Most prescriptions aren't on paper anymore though. I have heard that Japan (a very tech savvy country) is actually worse than us with checks and faxes and certain other low/old tech solutions. Not sure if that is true but either way I don't think the US is unique in this stuff.
Yeah, occasionally, we'll request a paper one if we think we'll need to fill it at a random pharmacy, like when we're on vacation or it's for something that's likely out of stock.
Most US pharmacies seem to have problems transferring a script between locations, even within the same company.
Hmm, I recently had to deal with switching pharmacies (in the US) mid-prescription and I didn't really have any trouble. Went from CVS to a family owned shop.
It's not all the time... But, for example, last week, my wife had one sent to a CVS, apparently 10 minutes after they had closed. They didn't fill the script, but they did bill the insurance and were unable to transfer the script to a location that was open later.
About six months ago, I tried to transfer my script from our local target to another target nearby that actually had the item in stock. They said they'd transfer it. I drove over. They didn't have it. They tried to call the originating target CVS but they wouldn't pick up the phone.
Between the two, we decided to look into a mom and pop shop (of which there are precious few around us) the one close enough to make sense told us that our doctor was too far away. They were about a 20 minute drive back to there we used to live and we liked them.
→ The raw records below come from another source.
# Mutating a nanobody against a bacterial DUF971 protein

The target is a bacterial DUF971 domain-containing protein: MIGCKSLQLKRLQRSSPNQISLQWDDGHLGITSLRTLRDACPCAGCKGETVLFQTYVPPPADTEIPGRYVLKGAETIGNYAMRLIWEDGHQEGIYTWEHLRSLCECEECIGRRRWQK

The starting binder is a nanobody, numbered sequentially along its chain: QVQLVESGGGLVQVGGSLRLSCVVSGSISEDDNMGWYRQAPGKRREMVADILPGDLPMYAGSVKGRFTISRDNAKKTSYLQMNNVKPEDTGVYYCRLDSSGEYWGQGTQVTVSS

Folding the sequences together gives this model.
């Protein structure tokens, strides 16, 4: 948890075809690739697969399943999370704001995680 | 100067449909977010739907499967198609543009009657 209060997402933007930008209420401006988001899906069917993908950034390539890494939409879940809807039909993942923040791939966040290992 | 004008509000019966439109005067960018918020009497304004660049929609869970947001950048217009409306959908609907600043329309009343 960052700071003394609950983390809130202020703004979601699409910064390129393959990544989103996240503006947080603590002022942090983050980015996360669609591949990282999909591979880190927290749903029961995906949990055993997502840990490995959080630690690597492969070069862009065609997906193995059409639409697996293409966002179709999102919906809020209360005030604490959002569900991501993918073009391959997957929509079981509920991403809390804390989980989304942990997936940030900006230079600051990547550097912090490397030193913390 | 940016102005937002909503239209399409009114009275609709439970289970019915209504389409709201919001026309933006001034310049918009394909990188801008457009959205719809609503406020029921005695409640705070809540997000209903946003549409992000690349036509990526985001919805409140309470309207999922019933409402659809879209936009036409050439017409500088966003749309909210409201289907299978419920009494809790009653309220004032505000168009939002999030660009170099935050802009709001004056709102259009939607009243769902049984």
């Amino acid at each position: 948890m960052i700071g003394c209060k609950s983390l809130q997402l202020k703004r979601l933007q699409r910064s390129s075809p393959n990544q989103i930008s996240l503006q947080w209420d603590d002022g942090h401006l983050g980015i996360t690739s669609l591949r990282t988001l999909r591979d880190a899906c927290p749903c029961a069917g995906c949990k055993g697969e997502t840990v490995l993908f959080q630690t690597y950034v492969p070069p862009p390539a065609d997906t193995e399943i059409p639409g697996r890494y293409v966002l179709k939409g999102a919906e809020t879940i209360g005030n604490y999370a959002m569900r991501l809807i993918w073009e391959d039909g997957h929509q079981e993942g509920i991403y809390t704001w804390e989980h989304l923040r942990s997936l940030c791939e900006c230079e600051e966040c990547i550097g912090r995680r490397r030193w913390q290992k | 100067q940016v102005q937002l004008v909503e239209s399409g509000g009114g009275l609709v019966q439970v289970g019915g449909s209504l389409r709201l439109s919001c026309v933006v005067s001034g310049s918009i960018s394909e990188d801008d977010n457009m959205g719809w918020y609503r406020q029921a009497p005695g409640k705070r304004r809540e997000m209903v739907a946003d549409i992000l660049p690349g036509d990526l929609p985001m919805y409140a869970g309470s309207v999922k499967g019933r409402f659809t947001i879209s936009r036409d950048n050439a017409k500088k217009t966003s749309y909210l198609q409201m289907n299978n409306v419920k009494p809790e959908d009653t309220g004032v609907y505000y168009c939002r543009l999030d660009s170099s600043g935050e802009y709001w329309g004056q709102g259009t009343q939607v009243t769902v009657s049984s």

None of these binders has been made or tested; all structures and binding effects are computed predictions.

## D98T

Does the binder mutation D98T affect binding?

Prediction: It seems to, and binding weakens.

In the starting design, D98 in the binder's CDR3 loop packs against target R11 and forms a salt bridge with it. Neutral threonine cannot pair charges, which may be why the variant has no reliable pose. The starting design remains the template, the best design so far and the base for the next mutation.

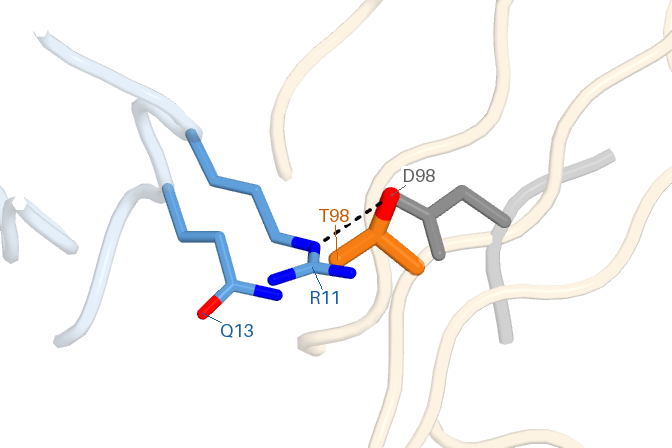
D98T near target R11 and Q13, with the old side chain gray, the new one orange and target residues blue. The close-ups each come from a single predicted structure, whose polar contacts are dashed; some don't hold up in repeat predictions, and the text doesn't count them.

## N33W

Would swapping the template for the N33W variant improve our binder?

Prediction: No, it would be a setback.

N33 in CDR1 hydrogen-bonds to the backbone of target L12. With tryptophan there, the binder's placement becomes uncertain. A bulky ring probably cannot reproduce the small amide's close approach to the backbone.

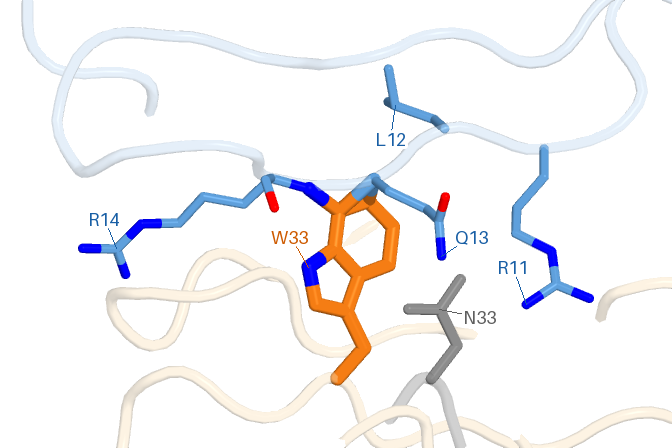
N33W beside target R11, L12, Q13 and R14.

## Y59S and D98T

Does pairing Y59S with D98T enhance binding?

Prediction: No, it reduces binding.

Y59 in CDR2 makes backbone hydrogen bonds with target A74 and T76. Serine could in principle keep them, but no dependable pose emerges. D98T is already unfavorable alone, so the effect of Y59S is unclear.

They were a #$%^ Johns Hopkins practice.
Walgreens f'd me over once because they couldn't scan my license. I had just renewed it for realID so my plastic license had expired. I had the paper DMV your license is valid and will come in the mail, use this paper in conjunction with your existing license until your new license arrives. I was trying to pick up a non-narcotic muscle relaxer because I fucked up my back.
I really really really hate pharmacies anymore. I should probably just order my shit online.
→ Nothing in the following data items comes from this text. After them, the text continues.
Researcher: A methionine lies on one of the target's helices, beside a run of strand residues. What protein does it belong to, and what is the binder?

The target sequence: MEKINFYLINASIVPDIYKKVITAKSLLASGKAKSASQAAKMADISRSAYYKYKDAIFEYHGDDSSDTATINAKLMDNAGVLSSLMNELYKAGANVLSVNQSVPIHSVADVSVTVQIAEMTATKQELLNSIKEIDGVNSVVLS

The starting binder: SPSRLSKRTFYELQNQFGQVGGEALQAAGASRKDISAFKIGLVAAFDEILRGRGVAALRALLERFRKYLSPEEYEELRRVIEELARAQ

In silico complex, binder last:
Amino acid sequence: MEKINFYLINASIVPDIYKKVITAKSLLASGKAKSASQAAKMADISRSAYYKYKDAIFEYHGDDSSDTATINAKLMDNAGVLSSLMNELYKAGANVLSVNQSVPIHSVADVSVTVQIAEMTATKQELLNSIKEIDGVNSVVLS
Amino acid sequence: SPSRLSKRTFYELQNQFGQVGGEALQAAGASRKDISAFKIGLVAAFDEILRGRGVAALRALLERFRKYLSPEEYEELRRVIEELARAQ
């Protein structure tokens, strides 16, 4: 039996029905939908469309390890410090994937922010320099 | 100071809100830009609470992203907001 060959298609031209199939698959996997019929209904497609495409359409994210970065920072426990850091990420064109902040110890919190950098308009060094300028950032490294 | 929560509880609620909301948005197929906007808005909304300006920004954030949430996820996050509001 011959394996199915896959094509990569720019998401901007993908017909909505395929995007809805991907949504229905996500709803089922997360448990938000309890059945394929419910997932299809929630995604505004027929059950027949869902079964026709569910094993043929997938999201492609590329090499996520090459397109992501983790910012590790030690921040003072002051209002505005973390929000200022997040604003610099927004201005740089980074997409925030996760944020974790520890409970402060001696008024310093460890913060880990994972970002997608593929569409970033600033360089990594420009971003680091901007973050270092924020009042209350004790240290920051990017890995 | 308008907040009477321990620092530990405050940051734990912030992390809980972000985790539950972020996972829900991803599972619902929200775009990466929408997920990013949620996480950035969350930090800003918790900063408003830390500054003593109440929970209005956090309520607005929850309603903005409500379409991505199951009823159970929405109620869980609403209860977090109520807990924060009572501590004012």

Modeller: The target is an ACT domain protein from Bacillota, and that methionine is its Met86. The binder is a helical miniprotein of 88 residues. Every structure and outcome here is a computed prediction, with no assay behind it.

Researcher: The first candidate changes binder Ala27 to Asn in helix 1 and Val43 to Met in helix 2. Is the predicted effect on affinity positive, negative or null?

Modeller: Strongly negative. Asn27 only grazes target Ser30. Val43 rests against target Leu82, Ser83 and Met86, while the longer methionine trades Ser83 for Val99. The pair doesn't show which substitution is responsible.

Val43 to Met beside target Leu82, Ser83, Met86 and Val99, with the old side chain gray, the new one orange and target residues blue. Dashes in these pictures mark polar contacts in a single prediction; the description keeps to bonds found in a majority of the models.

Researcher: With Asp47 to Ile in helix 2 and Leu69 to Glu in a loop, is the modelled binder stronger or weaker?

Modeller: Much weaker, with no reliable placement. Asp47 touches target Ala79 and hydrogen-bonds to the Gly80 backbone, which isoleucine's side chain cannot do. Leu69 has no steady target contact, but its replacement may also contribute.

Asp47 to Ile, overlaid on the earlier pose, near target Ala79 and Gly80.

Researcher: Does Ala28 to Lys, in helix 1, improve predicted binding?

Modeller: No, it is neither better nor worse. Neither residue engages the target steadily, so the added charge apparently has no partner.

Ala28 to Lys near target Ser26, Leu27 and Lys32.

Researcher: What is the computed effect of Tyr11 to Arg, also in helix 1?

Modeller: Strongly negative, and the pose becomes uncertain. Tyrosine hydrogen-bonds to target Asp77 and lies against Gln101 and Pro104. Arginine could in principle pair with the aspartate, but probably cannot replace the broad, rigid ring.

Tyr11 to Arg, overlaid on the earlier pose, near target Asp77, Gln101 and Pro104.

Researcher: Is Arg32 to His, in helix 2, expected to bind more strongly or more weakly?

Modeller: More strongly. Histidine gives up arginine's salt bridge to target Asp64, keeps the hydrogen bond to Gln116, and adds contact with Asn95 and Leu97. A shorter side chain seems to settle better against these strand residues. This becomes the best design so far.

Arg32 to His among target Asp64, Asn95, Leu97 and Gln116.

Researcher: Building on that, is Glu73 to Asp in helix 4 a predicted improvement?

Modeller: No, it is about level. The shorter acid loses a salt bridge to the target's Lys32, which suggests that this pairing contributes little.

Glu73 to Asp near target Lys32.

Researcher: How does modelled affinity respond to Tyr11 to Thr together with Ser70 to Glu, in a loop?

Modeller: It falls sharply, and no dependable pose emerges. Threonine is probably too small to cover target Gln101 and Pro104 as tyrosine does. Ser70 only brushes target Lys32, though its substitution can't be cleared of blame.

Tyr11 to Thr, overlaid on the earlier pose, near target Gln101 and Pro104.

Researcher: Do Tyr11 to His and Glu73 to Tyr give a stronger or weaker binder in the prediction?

I think this was changed in Washington. I’m not sure if you can still write physical paper opioid scripts.
Sometimes, if you're lucky and some generous company has deemed you worthy of a measure of healthcare, your pharmacist (or the person working the register) will make some face or comment when they see you're prescribed something they have opinions on (e.g. ADHD meds, anti-depressants, I'm sure many other things.)
Sometimes if I'm feeling lazy, I get the Doctors move the prescription to a pharmacy closer to my house. Rather than going into town.
Here are Americans with their paper flimsies. But you manage to have electronic voting.